De meeste asielzoekers willen graag werken en veel werkgevers hebben personeel hard nodig in de huidige krappe arbeidsmarkt. Asielzoekers mogen na zes maanden in de asielprocedure in Nederland onder voorwaarden werken. Er is bijvoorbeeld een tewerkstellingsvergunning (TWV) nodig die de werkgever moet aanvragen. De eis dat asielzoekers maar maximaal 24 weken per jaar mogen werken is met de uitspraak van de Raad van State op 29 november 2023, vervallen. Dat mag nu onbeperkt. Vluchtelingen uit Oekraïne hoeven geen asielprocedure te doorlopen en mogen vanuit Europese bepalingen direct aan de slag.

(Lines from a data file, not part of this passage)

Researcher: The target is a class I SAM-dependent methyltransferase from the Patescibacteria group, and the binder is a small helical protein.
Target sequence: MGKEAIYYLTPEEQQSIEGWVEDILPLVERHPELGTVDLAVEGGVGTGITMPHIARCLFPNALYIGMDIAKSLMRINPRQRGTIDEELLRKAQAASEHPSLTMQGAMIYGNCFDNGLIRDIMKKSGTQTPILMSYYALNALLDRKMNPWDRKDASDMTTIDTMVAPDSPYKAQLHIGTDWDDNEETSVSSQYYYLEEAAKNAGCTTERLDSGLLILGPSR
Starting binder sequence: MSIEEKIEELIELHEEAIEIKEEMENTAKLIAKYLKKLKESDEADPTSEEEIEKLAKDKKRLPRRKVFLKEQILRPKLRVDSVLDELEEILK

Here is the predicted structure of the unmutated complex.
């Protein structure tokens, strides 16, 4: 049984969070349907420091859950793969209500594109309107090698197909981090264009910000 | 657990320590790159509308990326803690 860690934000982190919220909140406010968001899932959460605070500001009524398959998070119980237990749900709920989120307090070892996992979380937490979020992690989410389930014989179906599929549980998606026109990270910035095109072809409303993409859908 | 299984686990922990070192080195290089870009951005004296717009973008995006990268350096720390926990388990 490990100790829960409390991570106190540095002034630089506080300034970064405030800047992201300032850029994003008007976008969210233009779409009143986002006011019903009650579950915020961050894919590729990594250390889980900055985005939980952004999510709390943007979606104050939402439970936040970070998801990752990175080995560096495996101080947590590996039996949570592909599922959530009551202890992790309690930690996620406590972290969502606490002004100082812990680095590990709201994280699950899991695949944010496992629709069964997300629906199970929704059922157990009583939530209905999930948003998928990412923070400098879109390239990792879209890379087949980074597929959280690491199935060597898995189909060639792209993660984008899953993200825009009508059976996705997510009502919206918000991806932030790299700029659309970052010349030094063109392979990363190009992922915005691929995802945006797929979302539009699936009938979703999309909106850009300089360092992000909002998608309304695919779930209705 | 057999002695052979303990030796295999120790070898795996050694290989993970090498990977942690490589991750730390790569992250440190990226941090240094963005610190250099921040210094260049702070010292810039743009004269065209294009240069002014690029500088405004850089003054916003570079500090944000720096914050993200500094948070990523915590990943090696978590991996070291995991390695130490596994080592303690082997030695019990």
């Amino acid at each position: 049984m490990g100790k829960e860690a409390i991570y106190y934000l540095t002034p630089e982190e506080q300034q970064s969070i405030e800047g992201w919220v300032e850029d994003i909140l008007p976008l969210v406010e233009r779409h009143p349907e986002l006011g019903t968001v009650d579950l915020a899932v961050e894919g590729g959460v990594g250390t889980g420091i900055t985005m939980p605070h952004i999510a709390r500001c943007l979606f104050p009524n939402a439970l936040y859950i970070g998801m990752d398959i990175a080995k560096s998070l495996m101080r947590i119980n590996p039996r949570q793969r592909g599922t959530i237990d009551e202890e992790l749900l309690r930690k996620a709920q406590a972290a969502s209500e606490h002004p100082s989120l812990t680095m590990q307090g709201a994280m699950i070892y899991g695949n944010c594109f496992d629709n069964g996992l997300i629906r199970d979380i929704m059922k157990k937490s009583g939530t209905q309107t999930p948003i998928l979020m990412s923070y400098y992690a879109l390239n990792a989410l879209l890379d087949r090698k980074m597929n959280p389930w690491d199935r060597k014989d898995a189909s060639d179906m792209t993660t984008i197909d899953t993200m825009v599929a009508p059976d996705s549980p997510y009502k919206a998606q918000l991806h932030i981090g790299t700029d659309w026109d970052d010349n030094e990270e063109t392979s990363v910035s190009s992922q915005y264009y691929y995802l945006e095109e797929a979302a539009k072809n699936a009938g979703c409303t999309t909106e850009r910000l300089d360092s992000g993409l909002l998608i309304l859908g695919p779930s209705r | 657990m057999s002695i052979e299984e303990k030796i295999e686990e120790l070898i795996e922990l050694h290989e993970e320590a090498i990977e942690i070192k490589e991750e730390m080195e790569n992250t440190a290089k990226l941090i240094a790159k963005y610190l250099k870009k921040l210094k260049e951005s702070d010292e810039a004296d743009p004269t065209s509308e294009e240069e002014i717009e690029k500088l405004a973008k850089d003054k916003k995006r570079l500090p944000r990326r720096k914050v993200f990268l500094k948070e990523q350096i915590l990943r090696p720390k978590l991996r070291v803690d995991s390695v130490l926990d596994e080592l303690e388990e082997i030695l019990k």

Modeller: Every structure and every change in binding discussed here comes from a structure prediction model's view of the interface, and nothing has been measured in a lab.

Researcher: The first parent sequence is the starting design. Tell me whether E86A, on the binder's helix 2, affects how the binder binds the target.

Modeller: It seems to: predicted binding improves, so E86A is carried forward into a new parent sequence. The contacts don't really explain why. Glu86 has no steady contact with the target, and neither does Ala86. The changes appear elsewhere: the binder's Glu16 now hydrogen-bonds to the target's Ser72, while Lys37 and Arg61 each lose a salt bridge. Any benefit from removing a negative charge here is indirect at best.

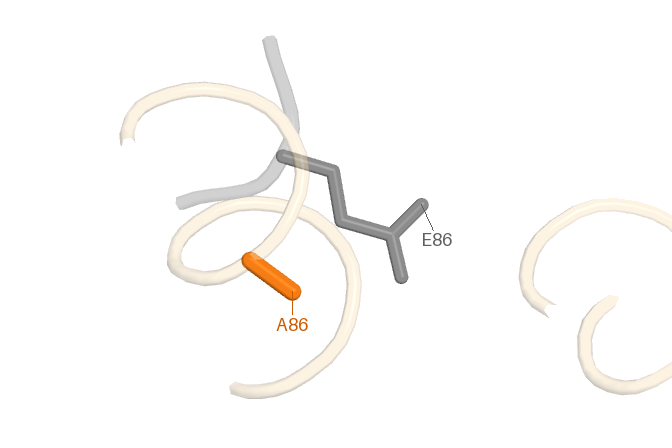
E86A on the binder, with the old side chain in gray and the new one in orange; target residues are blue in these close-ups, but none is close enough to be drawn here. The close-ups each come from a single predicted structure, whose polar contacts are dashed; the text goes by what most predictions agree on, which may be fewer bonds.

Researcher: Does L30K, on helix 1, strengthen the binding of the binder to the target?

Asielzoekers moeten vaak lang wachten op de uitkomsten van de asielprocedure en daarna huisvesting in de gemeente. Dit wordt door veel bewoners ervaren als verloren tijd en uit onderzoek blijkt dat werk een belangrijk onderdeel is van integratie. Dat slechts rond de 4% van deze groep werkt, heeft te maken met de belemmeringen die er zijn. De 24-weken-eis was een belangrijke belemmering, maar die is met de uitspraak van de Raad van State op 29 november komen te vervallen. Asielzoekers mogen nu onbeperkt werken na 6 maanden in de asielprocedure. Er zijn meer belemmeringen. De verplichte TWV is bijvoorbeeld vrij onbekend bij werkgevers en zijn er wachttijden voor het inschrijven van asielzoekers waardoor praktische zaken niet geregeld kunnen worden. Wat ook niet helpt is dat werkenden rechten verliezen als zij uitstromen naar een gemeente. Ten slotte is het belangrijk dat asielzoekers goed begeleid worden richting werk. Het COA pleit voor het opzetten van een begeleidingsstructuur

Asielzoekers kunnen bijvoorbeeld schoonmaken en helpen bij onderhoud van de gebouwen of de tuin in het asielzoekerscentrum. Dat kan zonder vergunning en maximaal 25 uur per week. Hiervoor krijgen bewoners een kleine vergoeding van €0,56 tot €1,10 per uur met een maximum van €14 per week. Met een vreemdelingenidentiteitsbewijs kunnen bewoners ook aan aan de slag als vrijwilliger in de buurt. Bijvoorbeeld in het buurtcentrum, wandelen met ouderen, tuinen opknappen, verhuizen voor minima of groente telen in de buurttuin. Op 38 locaties (van de 180) heeft het COA Meedoenbalies om bewoners te begeleiden in activiteiten en vrijwilligerswerk. Het streven is om 80% van de bewoners te begeleiden naar vrijwilligerswerk of activiteiten buiten de deur en de Meedoenbalies uit te breiden naar minimaal 60. In Almere is in samenwerking met de gemeente, Randstad en het ministerie van SZW een pilot gestart om asielzoekers en statushouders te helpen aan betaald werk.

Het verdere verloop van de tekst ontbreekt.